As the recruited follicles grow they make more and more estrogen. Rising estrogen, specifically estradiol, is one way we know we are approaching the main event of the cycle – ovulation!

Luteinizing Hormone (LH) Surge

When estrogen reaches its highest level (peak), the pituitary sends down another hormone that, along with progesterone, helps the biggest follicle to release its egg. This hormone is luteinizing hormone (LH) and it’s known as the ovulation predictor hormone.

A sharp rise in LH means ovulation should occur in the next 24-36 hours. You cannot ovulate with LH. 

Note: It is possible to have a rise in LH and not ovulate.

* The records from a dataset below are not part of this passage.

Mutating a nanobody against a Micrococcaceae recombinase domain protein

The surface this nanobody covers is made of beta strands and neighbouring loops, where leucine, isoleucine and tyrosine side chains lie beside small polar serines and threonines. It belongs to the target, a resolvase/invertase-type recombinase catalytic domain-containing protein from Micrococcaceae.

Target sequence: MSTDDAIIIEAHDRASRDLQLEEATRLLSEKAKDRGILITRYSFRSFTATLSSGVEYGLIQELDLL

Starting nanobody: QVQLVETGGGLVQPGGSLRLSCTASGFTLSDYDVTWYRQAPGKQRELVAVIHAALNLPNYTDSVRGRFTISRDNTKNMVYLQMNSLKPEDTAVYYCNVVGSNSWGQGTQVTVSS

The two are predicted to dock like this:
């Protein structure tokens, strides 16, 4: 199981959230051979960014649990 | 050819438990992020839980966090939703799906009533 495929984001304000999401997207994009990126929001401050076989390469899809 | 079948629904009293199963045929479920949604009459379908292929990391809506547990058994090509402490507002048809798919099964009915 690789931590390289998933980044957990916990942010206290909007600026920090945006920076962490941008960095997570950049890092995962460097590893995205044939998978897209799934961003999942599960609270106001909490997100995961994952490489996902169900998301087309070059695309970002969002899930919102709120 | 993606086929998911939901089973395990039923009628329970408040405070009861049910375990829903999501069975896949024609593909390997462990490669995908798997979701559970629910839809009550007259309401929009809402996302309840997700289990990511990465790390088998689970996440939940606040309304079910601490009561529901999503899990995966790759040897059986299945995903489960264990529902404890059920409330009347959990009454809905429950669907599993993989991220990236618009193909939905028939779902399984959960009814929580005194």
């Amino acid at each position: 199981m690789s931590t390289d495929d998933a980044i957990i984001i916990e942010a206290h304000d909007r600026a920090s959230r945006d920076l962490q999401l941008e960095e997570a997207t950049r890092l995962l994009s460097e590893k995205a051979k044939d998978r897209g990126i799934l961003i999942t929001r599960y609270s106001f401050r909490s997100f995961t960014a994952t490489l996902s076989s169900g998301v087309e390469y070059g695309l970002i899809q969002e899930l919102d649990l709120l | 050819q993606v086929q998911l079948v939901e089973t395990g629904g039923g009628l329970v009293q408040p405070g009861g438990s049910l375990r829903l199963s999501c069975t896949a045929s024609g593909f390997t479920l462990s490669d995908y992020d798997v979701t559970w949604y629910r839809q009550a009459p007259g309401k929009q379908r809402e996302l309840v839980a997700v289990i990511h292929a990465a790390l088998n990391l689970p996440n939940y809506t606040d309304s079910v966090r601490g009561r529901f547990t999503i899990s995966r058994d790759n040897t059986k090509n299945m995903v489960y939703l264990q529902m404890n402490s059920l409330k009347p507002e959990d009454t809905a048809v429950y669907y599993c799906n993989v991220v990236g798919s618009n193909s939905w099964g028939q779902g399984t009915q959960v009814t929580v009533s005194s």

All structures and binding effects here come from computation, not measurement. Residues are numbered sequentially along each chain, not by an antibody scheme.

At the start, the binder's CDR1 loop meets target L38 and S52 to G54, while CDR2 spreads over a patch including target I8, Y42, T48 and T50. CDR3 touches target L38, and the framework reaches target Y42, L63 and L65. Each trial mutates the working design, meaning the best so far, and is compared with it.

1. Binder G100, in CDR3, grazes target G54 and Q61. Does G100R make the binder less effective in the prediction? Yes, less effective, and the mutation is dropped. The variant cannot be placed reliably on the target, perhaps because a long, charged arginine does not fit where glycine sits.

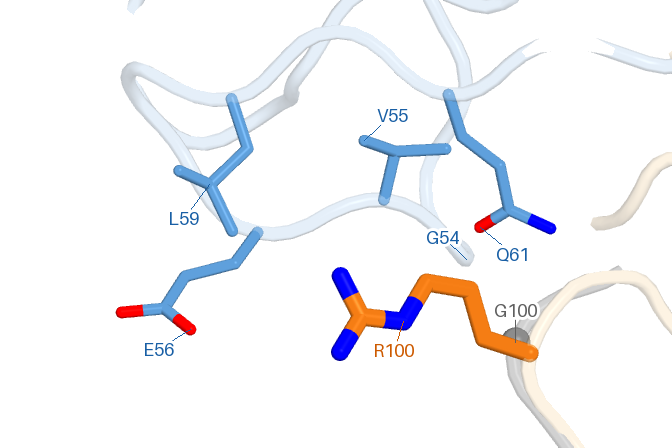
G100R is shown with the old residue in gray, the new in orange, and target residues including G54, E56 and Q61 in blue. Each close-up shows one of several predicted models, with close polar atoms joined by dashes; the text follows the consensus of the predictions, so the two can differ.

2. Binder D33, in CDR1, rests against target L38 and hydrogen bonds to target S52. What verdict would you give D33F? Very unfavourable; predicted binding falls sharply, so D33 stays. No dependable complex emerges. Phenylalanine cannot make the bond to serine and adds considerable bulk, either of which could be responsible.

For reasons we are still trying to understand, this can happen in women with PCOS. 

Release of the Egg

Hurray for ovulation! An egg that is released from an ovary will make its way into the safety of the fallopian tube where it will hang out for 12-24 hours.

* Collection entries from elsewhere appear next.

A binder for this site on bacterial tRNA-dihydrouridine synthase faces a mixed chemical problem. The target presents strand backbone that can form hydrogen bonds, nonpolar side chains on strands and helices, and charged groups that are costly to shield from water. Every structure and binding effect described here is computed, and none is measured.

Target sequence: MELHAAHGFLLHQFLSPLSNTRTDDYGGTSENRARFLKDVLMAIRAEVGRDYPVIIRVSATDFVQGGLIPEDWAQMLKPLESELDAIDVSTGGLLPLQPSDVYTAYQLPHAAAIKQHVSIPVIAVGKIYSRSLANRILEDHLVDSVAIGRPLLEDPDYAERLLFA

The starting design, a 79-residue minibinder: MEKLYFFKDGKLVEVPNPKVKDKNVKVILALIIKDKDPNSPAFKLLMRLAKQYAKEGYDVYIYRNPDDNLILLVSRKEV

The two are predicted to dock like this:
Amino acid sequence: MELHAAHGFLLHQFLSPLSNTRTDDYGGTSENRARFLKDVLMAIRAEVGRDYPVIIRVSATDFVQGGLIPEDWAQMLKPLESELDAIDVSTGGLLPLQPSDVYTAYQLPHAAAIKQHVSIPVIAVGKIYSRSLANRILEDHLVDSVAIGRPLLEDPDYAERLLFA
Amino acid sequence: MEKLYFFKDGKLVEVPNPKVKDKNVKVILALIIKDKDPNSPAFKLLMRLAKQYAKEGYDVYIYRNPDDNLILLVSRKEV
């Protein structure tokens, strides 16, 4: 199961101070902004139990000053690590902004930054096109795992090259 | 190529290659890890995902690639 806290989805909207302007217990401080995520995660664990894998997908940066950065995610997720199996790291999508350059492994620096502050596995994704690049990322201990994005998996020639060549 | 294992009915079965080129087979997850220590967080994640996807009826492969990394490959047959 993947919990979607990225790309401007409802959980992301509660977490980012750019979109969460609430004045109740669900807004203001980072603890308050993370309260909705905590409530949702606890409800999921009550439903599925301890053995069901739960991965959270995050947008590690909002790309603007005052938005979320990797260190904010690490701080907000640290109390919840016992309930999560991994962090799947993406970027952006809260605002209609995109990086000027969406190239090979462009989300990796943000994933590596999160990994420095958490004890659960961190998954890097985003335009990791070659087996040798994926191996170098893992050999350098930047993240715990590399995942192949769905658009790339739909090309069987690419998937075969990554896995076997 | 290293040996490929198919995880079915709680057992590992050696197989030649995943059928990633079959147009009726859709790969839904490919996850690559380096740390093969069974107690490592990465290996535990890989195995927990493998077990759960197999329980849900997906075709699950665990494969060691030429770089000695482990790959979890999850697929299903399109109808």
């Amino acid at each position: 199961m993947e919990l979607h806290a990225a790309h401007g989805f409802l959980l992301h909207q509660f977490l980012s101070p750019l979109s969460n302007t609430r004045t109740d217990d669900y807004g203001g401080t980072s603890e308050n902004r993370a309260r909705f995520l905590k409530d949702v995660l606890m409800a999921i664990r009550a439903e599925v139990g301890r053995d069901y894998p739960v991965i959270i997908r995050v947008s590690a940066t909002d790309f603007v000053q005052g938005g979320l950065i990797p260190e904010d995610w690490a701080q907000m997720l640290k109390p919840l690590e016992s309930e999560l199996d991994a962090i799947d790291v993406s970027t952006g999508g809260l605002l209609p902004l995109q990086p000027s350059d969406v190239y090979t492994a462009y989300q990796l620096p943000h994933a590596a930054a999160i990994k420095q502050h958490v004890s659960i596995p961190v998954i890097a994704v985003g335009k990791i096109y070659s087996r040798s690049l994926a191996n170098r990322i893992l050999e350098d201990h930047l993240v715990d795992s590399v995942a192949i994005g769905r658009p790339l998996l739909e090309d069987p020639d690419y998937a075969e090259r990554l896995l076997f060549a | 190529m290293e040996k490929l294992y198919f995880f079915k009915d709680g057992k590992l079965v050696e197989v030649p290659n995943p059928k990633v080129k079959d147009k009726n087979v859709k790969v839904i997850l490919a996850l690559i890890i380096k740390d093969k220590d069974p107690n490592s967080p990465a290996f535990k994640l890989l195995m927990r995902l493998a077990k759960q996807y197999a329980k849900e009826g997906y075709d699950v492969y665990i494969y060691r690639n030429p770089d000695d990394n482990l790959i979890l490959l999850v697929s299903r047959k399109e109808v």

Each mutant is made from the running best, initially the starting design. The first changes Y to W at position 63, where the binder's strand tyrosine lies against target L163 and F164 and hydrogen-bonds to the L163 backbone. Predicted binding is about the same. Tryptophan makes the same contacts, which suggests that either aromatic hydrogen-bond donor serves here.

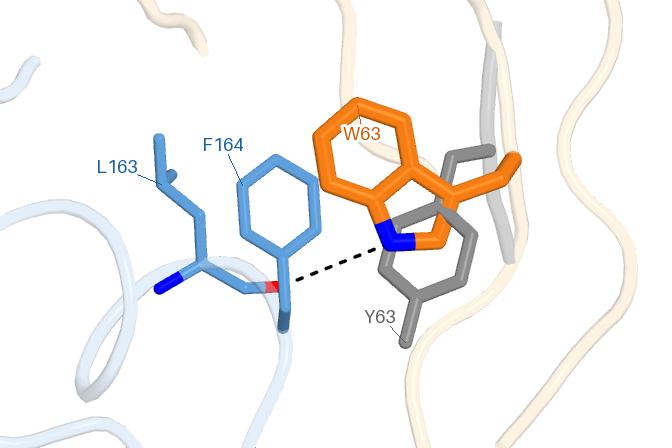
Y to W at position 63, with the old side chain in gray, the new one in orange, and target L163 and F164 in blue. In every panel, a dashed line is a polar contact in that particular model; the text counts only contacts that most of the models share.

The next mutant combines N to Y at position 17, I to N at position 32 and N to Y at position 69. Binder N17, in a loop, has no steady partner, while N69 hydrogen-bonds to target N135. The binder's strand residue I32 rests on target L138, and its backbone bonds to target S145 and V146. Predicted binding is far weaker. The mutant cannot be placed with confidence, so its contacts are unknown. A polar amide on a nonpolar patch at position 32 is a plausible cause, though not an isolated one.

On the other end of your reproductive tract, if intercourse occurs, sperm will need to swim through the cervical canal, the uterus, find the opening to the fallopian tube and traverse it. (This generally happens within minutes of ejaculation.) 

Conception – the meeting of sperm and egg – occurs in the fallopian tube. 

After Ovulation

Remember that big follicle that got to release its egg? After ovulation it gets a makeover and becomes a new mini organ called the corpus luteum. Ovulation starts the transformation of the follicle into the corpus luteum. 

The corpus luteum mostly produces progesterone, the hormone that rises after ovulation and prepares the uterus for implantation – which will occur if an egg was fertilized. “Successful” ovulation only occurs when an egg is released and progesterone levels remain elevated during the implantation window.

From brain health to bone health, ovulation plays a key role in women’s health and fertility.